A glioma is a kind of brain tumor that originates from glial cells that support and nourish neurons in the brain. Gliomas account for about 25 percent of childhood cancers, and most gliomas are both highly treatable and highly curable. The most common kind of glioma, called a pilocytic astrocytoma, has a cure rate over 90 percent.
Gliomas are divided into four grades, depending on the tumor cells' appearance under a microscope — the higher a tumor's grade number, the more severe it is. Grades 1 and 2 are considered low-grade gliomas and account for about two-thirds of all pediatric tumors. Grades 3 and 4 are considered high-grade gliomas. Gliomas can also be classified based on their location and by the kind of glial cell — astrocytes, oligodendrocytes, or ependymocytes — from which they arise.
What are the symptoms of gliomas?
As a glioma grows, it presses on surrounding healthy parts of the brain, affecting their function. As such, the symptoms of a pediatric glioma depend heavily on the tumor's size and where in the brain it is located.
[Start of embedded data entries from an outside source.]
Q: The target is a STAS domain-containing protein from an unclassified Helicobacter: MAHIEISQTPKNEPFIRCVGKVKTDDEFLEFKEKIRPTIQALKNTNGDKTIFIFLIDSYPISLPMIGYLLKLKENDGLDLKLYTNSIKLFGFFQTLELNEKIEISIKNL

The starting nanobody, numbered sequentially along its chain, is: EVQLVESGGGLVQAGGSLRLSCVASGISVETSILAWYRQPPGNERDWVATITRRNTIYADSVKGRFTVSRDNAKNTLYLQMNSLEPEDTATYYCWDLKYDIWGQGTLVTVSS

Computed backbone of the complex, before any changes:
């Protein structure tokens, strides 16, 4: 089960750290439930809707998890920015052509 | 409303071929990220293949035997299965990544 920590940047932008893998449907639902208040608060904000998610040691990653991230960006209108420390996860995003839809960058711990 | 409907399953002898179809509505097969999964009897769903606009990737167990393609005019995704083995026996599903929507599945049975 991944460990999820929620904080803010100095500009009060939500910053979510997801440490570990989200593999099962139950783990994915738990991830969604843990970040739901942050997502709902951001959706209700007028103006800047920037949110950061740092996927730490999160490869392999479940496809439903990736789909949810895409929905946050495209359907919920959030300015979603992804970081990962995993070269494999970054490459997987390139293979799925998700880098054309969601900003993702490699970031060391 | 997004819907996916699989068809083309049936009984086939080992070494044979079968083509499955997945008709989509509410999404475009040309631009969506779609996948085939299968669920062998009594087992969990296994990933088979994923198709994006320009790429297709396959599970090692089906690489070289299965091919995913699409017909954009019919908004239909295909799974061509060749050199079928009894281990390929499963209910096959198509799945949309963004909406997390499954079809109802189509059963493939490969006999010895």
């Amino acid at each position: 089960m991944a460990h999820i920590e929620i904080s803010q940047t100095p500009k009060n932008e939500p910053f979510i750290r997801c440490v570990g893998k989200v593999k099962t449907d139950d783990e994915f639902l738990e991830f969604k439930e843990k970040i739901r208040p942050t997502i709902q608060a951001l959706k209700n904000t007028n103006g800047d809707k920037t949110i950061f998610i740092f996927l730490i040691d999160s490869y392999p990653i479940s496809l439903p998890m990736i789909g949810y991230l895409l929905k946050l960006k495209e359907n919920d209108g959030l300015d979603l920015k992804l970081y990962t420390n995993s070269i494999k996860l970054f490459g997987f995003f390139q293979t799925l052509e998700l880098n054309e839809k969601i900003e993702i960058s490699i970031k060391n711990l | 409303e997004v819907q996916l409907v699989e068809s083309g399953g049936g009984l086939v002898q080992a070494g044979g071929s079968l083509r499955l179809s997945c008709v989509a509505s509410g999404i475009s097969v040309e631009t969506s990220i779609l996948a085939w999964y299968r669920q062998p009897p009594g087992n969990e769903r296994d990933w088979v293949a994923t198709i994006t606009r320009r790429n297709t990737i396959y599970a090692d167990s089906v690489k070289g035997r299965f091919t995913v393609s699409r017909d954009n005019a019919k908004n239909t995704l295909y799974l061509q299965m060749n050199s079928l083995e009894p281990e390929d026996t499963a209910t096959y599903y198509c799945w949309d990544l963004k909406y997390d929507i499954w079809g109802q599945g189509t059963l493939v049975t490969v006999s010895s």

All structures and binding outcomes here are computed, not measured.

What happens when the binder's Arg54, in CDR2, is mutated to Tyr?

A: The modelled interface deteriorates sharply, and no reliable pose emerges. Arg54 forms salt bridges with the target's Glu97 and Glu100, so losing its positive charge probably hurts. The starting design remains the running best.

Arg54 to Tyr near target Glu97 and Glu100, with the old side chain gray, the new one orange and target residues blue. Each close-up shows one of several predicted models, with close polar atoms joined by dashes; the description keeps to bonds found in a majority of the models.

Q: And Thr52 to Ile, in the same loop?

Some of the most common symptoms of a pediatric glioma include:
- severe or frequent vomiting
- vision problems such as double vision, blurry vision, or loss of vision
- difficulty walking or balancing
- weight gain or loss
- premature puberty
How we care for gliomas
Children and adolescents with glioma are treated at Dana-Farber/Boston Children’s Cancer and Blood Disorder Center through the Brain Tumor Center's Glioma Program, one of the largest and most experienced pediatric glioma programs in the world.
Our glioma specialists — a team of neuro-oncologists, surgeons, pathologists, and radiation oncologists — focus solely on the care of children diagnosed with gliomas. The Glioma Program also offers families the chance to have their child's tumor molecularly profiled (as long as a biopsy can be taken), which may help identify opportunities for targeted treatment.
Our areas of research for giomas
Research is a top priority at Dana-Farber/Boston Children's, and our physicians work continuously to translate laboratory findings into clinical therapies and find ways to improve survival while reducing the toxicity and long-term impact of treatment.
It’s possible that your child will be eligible to participate in one of the Glioma Program’s current clinical trials. In addition to launching our own clinical trials, we also offer trials available through collaborative groups such as the Children's Oncology Group (COG) and the Pacific Pediatric Neuro-Oncology Consortium (PNOC).
Glioma | Diagnosis & Treatments
How are gliomas diagnosed?
To diagnose a pediatric glioma, your doctor will take your child's medical history and carry out both physical and neurological exams. Your doctor may also order a variety of tests, including:
- magnetic resonance imaging (MRI)
- biopsy or tissue sample
- electroencephalogram (EEG)
- lumbar puncture
What are the treatment options for gliomas?
Our treatment approach for pediatric gliomas is personalized for each patient depending on several factors, including the tumor's type, stage, and location. Some therapies will treat the tumor, while others are intended to address complications of the disease or side effects of the treatment.
In addition, our clinicians may offer access to targeted treatments based on the molecular profile of your child's tumor. Some of the options your doctor may discuss include, surgery, chemotherapy, or radiation therapy.